Sizi, bu mevzuyla ilgili olarak fikir teatisine davet ediyorum. En iyi liseyi, en kaliteli üniversiteyi kazansın diye dershanelere gönderdiğimiz çocuklarımızın oralardaki öğretmenlerinin aslında ekseriyetle atanamayan öğretmeneler olduğunu hiç düşündünüz mü? Şimdi bu insanlara atanamadılar ya da alan sınavında yeterli puanı alamadılar diye başarısız demek mümkün mü? Ülkenin sayılı okullarına öğrencilerini hazırlayan bu öğretmenlerin bilgisini bir sınavla ölçmek dahası bu sınavdan çeşitli sebeplerden ötürü başarılı olamayan öğretmenlerimizin yetersiz olduğunu iddia etmek, kimse kusura bakmasın ama samanlıkta iğne aramaya benzer.

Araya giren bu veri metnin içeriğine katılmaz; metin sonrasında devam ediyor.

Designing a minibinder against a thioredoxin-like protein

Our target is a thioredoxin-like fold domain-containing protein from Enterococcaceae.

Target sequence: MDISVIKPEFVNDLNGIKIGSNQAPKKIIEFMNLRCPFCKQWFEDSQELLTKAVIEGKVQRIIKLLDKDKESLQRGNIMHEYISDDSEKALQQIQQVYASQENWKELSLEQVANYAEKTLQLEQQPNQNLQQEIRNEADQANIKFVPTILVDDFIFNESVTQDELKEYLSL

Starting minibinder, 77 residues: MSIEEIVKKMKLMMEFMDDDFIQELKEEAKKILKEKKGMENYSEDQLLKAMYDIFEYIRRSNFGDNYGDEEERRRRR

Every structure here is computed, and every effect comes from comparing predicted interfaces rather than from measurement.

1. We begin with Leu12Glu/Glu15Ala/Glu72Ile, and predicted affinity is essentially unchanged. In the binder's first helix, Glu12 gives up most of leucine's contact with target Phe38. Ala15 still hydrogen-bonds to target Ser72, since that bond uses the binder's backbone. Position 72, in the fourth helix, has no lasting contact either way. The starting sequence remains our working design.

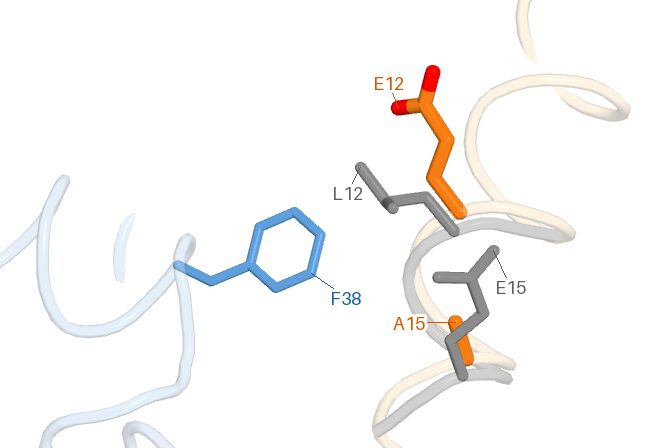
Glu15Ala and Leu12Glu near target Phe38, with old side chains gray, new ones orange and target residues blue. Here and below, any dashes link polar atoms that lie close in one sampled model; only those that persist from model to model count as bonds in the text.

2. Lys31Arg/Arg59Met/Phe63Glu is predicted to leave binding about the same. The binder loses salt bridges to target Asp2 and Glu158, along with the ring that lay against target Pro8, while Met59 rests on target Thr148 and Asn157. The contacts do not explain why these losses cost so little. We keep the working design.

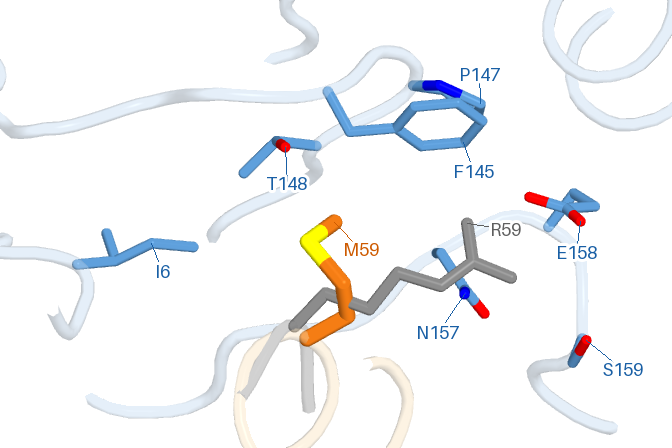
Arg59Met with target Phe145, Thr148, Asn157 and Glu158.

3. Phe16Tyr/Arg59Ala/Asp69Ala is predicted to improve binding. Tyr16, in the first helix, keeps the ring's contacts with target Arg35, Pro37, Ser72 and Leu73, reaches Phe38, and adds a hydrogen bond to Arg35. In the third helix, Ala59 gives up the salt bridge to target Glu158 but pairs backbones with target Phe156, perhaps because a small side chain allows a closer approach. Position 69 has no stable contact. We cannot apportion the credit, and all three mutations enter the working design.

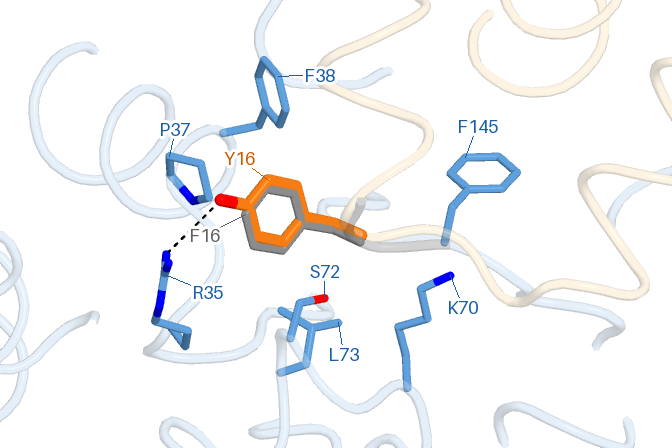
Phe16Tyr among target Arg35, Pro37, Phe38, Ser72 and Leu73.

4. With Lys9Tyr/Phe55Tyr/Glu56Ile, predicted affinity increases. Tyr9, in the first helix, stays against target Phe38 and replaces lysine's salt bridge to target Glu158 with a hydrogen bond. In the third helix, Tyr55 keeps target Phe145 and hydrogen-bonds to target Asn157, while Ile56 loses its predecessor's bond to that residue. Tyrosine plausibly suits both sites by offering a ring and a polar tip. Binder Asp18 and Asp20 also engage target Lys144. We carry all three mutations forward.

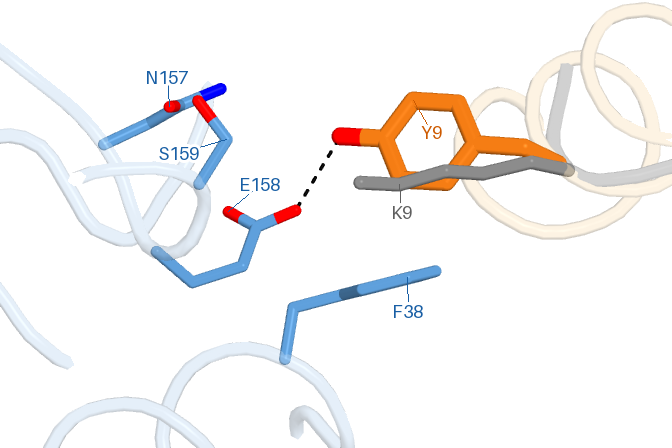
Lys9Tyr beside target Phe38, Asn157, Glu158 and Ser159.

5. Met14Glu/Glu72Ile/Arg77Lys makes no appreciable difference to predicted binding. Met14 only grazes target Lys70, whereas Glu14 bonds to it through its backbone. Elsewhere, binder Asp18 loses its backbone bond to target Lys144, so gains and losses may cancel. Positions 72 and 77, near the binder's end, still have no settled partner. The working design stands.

Pedagojik formasyon bilgisine sahip olmayan bir öğretmen, dünyanın en iyi alan bilgisine sahip olsa bile neye yarar ki bu? Konusunu hangi yöntem, teknikle ve hangi yaş ve gelişim seviyesinde nasıl bir dil kullanarak anlatacağını bilmeyen öğretmen neyi, ne kadar katabilir öğrencisine? Açık söylemek gerekirse MEB, 2013 KPSS’de bir buhran yaşadı ve yaşattı adaylarına. Son dakika getirilen bir sınavı yüzde 50 etkili yaparak neyi amaçladı hala anlayabilmiş değilim…
Velhasıl-ı kelam artan öğretmen intiharları, sayısı gittikçe artan işsiz ama eğitimli güruh, -bir yandan hükümetin evlilik teşviki varken- ‘yaşı geldi de geçiyor’ dedirten ve atanamadığı için hayatını düzene sokamayan öğretmenler… Öyle gözüküyor ki maddi manevi bunca emek harcayan öğretmenlerimiz ve aileleri, yanlış atılan adımların kurbanı olmamalı ve şubatta hatırı sayılır bir kontenjanla uğrunda çokça fedakarlık yaptıkları öğrencilerine kavuşturulmalıdırlar. (Zeynep Akbulut- Alem-i İslam)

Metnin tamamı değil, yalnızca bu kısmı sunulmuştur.